Donc à l’époque nous lui imaginions soit un destin à la Emirates, en solo, ce qui correspondrait bien à la fierté locale, soit s’adosser à une alliance majeure pour accélérer sa croissance car le temps presse.
Skyteam ? Pour suivre le chemin de Saoudia et avoir une stratégie commune entre les compagnies du pays.
OneWorld ? Oui mais il y a déjà Qatar Airways et Oman Air dans la région.
Star Alliance ? Le plus logique mais il y a Turkish Airlines a proximité de la région.
Et à la surprise générale Riyadh Air vient d’annoncer un partenariat stratégique avec…Turkish Airlines. Il est question d’accord d’interligne, de partage de code, de gain réciproque de miles sur les programmes de fidélité des deux compagnies et des accords d’intégration plus poussée des programmes sont à l’étude.
Un partenariat a priori surprenant puisque pour des raisons de proximité géographique ces deux compagnies ont davantage vocation à être concurrentes que partenaires. Peut être parce que, justement, cette proximité permettra à la compagnie Saoudienne de profiter du gigantesque réseau de la compagnie turque au grâce à des vols de correspondance courts avant d’avoir elle même atteint une taille critique ?
Ryiadh Air vers Star Alliance ?
Est-ce un premier pas vers Star Alliance ? Comme nous disons à propos des récents mouvements d’Etihad vers des compagnies membres de Skyteam, un partenariat ne veut rien dire en soi et il est tout à fait envisageable que Riyadh Air préfère, comme sa voisine d’Abu Dhabi, faire cavalier seul en multipliant les partenariat bilatéraux hors alliance.
D’ailleurs c’est ce que son CEO, Tony Douglas (l’ancien d’Etihad…) disait il y a peu : la compagnie n’a pas de plan immédiat pour rejoindre une alliance et désire des partenaires répartis sur l’ensemble du globe désireux de travailler avec la compagnie d’un pays du G20 à l’économie en forte croissance.
La raison est très simple : aucune compagnie ne peut faire face seule à la demande actuelle (et encore moins une compagnie qui démarre avec une flotte réduite).
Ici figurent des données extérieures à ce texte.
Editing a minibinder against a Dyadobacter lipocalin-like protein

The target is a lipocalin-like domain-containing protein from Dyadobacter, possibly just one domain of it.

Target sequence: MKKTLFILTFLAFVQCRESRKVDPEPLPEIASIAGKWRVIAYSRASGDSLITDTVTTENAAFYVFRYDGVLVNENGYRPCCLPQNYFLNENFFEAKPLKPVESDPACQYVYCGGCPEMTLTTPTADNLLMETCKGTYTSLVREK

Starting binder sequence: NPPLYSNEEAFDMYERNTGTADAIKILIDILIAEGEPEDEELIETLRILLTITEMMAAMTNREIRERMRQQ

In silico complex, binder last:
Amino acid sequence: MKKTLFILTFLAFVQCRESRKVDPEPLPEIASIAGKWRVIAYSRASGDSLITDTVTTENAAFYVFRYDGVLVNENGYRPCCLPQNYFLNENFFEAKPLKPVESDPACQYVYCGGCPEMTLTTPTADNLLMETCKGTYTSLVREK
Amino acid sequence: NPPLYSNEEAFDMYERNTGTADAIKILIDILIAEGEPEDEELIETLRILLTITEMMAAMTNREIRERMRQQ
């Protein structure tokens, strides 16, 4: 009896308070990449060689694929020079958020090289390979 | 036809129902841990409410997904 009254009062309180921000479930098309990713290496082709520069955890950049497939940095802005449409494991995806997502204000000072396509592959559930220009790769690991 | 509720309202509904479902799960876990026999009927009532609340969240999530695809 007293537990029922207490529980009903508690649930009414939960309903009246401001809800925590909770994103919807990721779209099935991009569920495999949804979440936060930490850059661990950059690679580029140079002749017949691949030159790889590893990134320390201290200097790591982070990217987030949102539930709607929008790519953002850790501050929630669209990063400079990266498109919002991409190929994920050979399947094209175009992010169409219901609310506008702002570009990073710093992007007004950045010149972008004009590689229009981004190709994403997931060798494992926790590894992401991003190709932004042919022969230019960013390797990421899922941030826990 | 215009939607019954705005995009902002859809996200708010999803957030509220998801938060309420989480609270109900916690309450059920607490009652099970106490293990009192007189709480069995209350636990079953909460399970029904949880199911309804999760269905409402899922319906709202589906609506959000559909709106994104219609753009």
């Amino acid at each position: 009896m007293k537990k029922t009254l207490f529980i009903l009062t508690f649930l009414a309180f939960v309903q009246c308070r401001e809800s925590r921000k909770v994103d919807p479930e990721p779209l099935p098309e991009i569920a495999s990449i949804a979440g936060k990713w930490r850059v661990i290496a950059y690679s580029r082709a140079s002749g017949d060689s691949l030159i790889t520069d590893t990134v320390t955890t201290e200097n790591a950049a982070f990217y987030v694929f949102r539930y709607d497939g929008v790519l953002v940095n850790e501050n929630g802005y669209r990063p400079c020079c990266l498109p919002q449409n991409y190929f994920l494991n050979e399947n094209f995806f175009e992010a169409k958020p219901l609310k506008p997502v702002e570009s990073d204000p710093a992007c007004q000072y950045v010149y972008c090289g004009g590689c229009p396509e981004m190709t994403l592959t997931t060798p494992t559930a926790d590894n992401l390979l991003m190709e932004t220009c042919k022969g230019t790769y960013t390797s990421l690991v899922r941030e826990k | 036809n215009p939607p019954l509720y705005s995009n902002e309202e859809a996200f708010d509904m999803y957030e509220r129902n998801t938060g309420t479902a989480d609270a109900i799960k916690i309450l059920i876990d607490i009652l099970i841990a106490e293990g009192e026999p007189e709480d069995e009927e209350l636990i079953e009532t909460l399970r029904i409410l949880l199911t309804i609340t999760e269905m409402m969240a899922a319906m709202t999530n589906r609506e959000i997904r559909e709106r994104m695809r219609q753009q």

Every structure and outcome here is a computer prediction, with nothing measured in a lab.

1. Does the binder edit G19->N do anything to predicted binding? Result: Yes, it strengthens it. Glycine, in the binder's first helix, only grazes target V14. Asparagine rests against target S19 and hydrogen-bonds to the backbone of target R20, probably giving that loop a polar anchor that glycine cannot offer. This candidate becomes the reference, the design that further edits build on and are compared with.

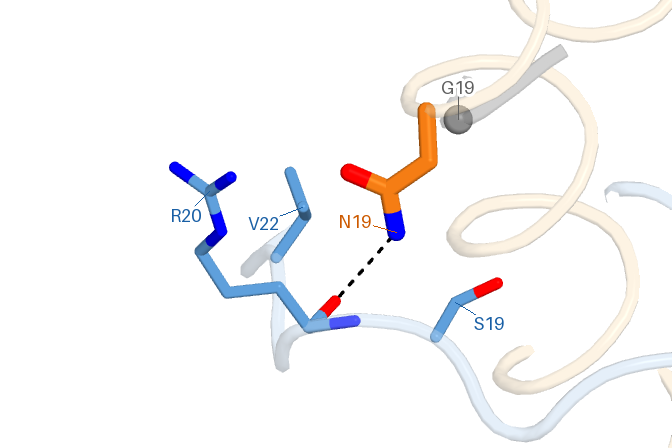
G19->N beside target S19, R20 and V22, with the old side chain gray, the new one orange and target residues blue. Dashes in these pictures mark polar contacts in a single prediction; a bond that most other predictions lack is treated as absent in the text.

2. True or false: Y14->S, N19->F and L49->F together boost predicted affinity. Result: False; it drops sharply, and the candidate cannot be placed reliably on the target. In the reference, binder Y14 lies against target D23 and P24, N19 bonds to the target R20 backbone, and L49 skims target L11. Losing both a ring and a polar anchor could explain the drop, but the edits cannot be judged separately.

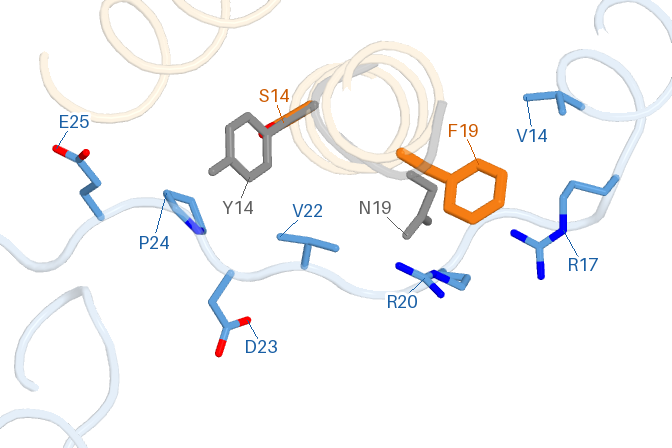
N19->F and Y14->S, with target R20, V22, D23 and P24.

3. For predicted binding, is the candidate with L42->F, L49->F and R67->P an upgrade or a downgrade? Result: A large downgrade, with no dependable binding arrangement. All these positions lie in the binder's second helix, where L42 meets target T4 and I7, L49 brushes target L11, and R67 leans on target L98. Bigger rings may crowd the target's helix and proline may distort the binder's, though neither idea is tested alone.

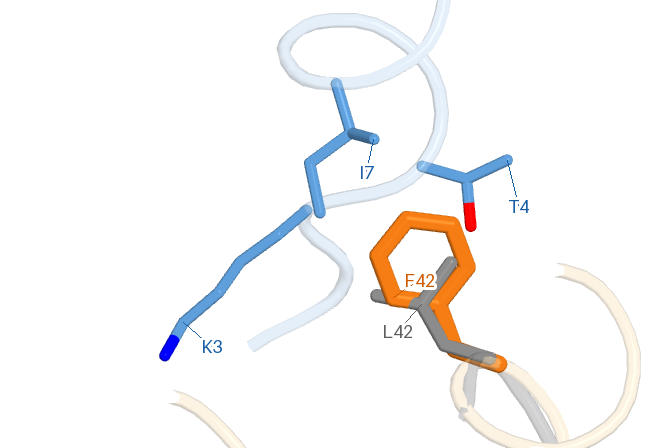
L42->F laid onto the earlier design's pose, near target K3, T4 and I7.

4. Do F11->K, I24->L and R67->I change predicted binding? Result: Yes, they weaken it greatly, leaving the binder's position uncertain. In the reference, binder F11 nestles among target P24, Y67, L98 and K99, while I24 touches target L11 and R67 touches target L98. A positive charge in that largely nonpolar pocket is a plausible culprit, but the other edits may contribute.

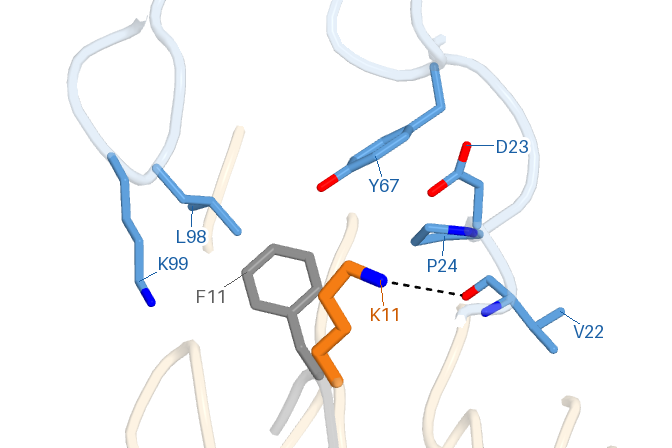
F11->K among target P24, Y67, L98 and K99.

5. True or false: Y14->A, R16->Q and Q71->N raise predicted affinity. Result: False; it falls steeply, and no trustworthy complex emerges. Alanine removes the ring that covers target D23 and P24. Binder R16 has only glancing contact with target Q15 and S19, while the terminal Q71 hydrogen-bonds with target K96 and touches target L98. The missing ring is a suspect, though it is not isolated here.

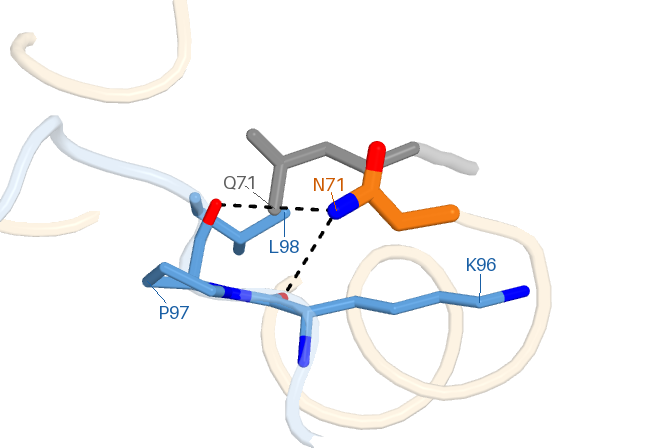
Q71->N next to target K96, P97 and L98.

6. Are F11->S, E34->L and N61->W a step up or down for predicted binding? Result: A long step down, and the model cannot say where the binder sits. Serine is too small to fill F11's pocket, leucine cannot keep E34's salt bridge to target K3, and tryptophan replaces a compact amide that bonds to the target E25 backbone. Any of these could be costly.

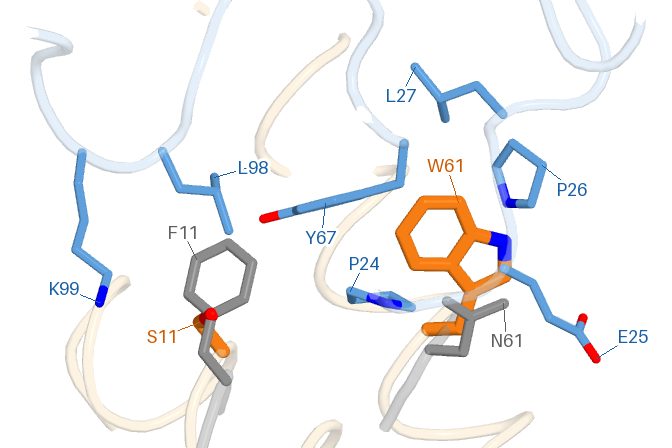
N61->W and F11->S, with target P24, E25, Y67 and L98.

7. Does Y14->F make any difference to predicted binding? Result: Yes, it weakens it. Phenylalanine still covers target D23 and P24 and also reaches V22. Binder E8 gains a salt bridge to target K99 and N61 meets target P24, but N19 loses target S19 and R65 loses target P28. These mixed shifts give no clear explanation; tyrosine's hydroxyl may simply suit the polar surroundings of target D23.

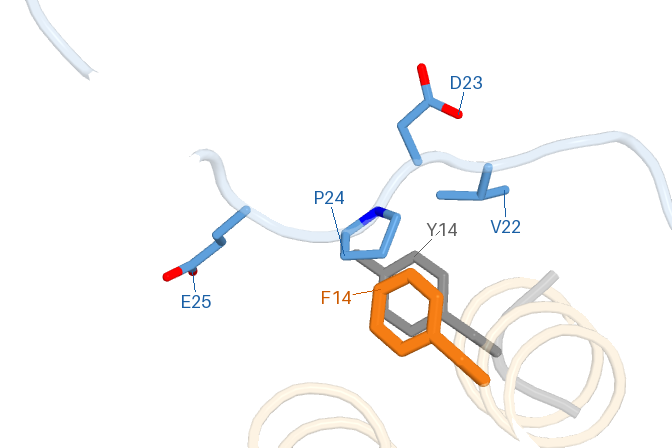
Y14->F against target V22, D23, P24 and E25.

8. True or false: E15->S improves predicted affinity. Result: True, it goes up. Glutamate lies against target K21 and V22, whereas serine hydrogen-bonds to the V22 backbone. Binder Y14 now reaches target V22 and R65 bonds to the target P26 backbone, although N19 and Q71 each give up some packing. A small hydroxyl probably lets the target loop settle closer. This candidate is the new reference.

Donc si on ne peut capter le marché seul, captons le à plusieurs et partageons.
Une manière de dire « on est ouvert à tout mais c’est vous qui êtes demandeurs alors faites le premier pas ».
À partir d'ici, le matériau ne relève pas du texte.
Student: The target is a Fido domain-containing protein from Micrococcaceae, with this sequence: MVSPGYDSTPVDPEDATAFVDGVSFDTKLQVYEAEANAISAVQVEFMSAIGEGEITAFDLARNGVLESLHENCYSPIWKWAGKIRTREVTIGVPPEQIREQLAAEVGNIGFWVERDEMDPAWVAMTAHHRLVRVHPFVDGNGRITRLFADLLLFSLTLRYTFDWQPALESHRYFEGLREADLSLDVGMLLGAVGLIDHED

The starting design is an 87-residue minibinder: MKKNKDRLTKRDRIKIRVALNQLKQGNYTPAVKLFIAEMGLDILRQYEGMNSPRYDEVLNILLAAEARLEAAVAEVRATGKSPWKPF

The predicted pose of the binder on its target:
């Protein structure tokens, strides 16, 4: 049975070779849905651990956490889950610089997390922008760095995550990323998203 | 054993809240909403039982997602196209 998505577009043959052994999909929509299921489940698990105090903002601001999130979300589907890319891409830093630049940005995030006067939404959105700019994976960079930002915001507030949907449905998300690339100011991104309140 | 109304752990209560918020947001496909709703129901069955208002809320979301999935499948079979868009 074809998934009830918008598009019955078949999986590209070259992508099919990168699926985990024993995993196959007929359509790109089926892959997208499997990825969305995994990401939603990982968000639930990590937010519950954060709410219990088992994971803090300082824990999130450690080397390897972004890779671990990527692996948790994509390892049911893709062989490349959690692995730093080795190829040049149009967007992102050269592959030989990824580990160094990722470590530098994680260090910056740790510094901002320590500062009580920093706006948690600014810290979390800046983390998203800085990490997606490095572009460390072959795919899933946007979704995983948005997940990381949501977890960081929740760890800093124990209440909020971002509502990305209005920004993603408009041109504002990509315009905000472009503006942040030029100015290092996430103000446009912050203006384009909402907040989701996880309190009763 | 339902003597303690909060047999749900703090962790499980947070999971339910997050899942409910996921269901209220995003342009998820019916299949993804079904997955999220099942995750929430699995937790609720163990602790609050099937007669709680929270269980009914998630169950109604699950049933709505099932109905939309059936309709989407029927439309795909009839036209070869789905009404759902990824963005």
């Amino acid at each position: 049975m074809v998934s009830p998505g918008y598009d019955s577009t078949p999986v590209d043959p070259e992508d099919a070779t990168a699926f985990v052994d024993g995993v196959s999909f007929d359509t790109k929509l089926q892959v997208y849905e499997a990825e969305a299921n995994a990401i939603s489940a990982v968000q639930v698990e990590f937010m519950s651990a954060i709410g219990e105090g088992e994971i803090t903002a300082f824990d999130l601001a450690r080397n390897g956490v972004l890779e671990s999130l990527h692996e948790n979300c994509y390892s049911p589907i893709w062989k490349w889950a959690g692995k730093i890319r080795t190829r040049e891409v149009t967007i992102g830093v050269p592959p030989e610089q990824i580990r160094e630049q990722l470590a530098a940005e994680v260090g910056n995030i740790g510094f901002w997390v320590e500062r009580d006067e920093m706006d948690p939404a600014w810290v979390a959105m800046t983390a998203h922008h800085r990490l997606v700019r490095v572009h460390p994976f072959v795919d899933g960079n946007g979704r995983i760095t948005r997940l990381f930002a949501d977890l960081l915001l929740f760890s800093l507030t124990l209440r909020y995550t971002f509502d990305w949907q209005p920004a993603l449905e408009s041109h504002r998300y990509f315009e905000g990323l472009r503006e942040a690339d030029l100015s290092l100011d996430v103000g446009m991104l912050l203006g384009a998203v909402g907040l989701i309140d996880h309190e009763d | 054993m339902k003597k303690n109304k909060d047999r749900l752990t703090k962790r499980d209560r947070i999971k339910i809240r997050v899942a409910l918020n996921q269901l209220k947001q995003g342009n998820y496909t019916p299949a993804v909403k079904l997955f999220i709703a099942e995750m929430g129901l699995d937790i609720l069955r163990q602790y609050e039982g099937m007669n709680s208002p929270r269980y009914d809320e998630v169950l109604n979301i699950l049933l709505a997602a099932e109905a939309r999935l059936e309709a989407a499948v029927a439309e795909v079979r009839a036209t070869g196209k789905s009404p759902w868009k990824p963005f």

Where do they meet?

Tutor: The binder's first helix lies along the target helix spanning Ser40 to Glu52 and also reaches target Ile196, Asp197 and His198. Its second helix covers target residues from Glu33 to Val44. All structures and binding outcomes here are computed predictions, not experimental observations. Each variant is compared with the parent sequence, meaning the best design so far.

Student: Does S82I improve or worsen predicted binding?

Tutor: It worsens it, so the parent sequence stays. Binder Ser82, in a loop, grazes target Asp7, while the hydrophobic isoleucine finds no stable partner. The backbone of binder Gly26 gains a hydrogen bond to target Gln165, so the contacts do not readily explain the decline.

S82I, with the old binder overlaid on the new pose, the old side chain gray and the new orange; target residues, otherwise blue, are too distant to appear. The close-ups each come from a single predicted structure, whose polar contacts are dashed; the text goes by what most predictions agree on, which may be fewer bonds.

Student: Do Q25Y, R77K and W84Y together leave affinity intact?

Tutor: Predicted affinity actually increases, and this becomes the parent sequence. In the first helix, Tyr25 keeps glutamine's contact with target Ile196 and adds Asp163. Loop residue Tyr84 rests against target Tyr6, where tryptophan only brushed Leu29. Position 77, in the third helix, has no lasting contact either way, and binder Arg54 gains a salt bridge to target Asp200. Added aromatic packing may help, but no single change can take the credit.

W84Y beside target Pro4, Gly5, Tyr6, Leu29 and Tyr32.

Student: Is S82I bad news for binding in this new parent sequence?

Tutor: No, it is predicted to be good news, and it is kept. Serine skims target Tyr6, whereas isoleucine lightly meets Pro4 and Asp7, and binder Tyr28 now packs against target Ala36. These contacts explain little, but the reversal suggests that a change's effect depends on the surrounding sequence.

Rien n’est donc acquis ni exclus mais le fait que Riyadh Air tisse des liens avec la compagnie de Star Alliance qui serait la plus susceptible de ne pas apprécier son entrée dans l’alliance est peut être un très bon moyen de déminer le terrain.
Conclusion
Si Riyadh Air a annoncé un surprenant partenariat avec Turkish Airlines cela ne signifie en rien qu’elle aurait l’intention de rejoindre Star Alliance. Cela peut n’être que la première étape de la constitution d’un réseau de partenaires hors alliance mais également un moyen de s’attirer les faveurs de la compagnie qui dans Star Alliance verrait son entrée dans l’alliance du plus mauvais œil.